Coatings for SiC-SiC Compiste Hydrothermal Corrosion Protection

Structure of SiC/SiC composite (ORNL 2017)

Environmental barrier coatings for the next generation of accident tolerant fuel cladding

Silicon carbide/silicon carbide composites are a candidate for the next generation of accident-tolerant LWR fuel cladding. SiC has excellent stability at accident conditions compared to zirconium, making it an attractive option for safety enhancement. These materials combine SiC fibers in a SiC matrix with a pyrolytic carbon interlayer, providing improved mechanical properties to accommodate radiation-induced swelling.

However, SiC poses a few challenges before it can be implemented. One concern is the hydrothermal corrosion of SiC at normal LWR operating conditions. The corrosion of SiC in water can lead to gradual recession of the cladding tube and SiO2 build up in cool parts of the reactor. Water chemistry affects the corrosion rates of SiC depending on amounts of dissolved hydrogen and oxygen, which vary depending on the type of reactor. The weight loss of SiC in different water chemistries is shown below.
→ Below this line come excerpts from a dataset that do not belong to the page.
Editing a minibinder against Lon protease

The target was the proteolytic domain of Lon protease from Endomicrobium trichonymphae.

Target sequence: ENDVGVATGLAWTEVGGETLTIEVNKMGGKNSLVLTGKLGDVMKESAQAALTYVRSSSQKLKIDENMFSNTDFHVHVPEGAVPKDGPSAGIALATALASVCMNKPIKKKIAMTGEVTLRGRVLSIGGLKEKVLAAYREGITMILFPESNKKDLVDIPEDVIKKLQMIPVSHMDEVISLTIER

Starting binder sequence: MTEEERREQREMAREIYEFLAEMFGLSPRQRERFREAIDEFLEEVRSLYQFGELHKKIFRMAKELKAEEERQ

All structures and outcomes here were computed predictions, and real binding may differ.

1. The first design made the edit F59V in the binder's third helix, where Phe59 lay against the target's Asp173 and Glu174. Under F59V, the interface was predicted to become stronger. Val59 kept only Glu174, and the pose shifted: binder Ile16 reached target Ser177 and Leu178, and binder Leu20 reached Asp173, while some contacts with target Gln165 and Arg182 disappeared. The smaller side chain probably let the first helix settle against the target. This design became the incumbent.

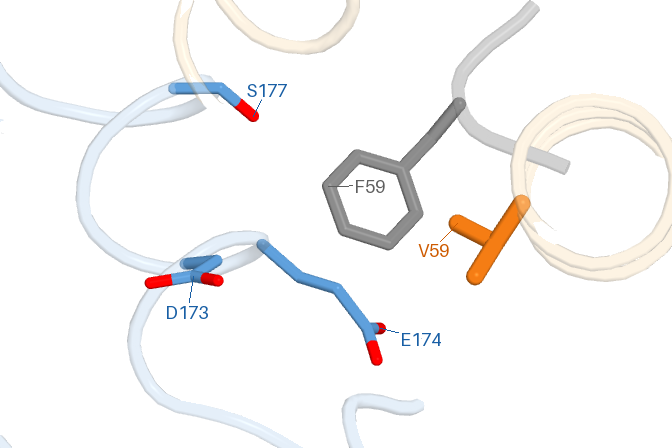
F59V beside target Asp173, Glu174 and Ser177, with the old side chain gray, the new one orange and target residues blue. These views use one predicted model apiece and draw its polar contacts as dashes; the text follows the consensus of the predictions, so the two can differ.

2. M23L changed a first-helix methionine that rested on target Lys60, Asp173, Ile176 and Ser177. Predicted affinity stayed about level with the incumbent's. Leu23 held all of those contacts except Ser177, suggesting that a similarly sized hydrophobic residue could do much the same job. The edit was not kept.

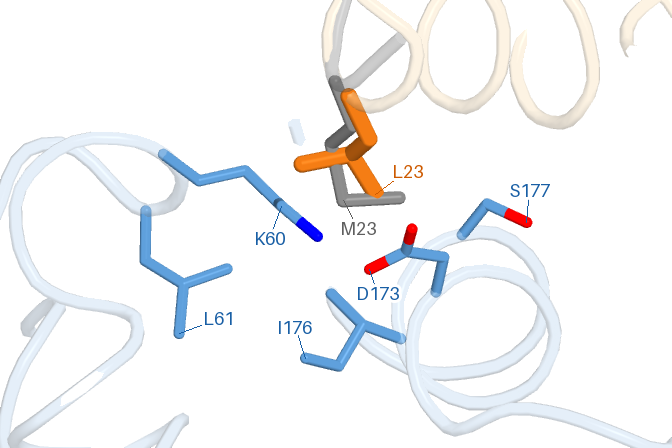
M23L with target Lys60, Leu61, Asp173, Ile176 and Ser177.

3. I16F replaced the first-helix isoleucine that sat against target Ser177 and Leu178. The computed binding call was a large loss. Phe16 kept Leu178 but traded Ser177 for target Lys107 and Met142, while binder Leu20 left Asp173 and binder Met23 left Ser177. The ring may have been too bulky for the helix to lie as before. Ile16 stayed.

a) Corrosion equation of SiC in high temperature water b) Weight loss of monolithic SiC in various water chemistries (Terrani, JNM 2015)
Metallic PVD coating cross section on SiC for corrosion protection

 

 

 

 

 

 

 

 

In this project, we are studying various environmental barrier coatings and coating technologies to mitigate the corrosion of SiC in water. Candidates include both metallic and ceramic coatings produced with process such as PVD, cold spray, and thermal conversion. An initial study of different coating materials and technologies is underway.

Future Work

  • Further trials of various coating technologies
  • Advanced characterization of coating materials
  • PVD coating microstructure optimization
  • Preliminary static water autoclave tests
  • Water radiolysis-assisted hydrothermal corrosion tests
  • Mechanical testing of coatings on SiC tubes
  • Long-term coating corrosion tests in typical LWR water chemistries

Our collaborators on this project are Westinghouse Electric Company, General Atomics, and Argonne National Lab.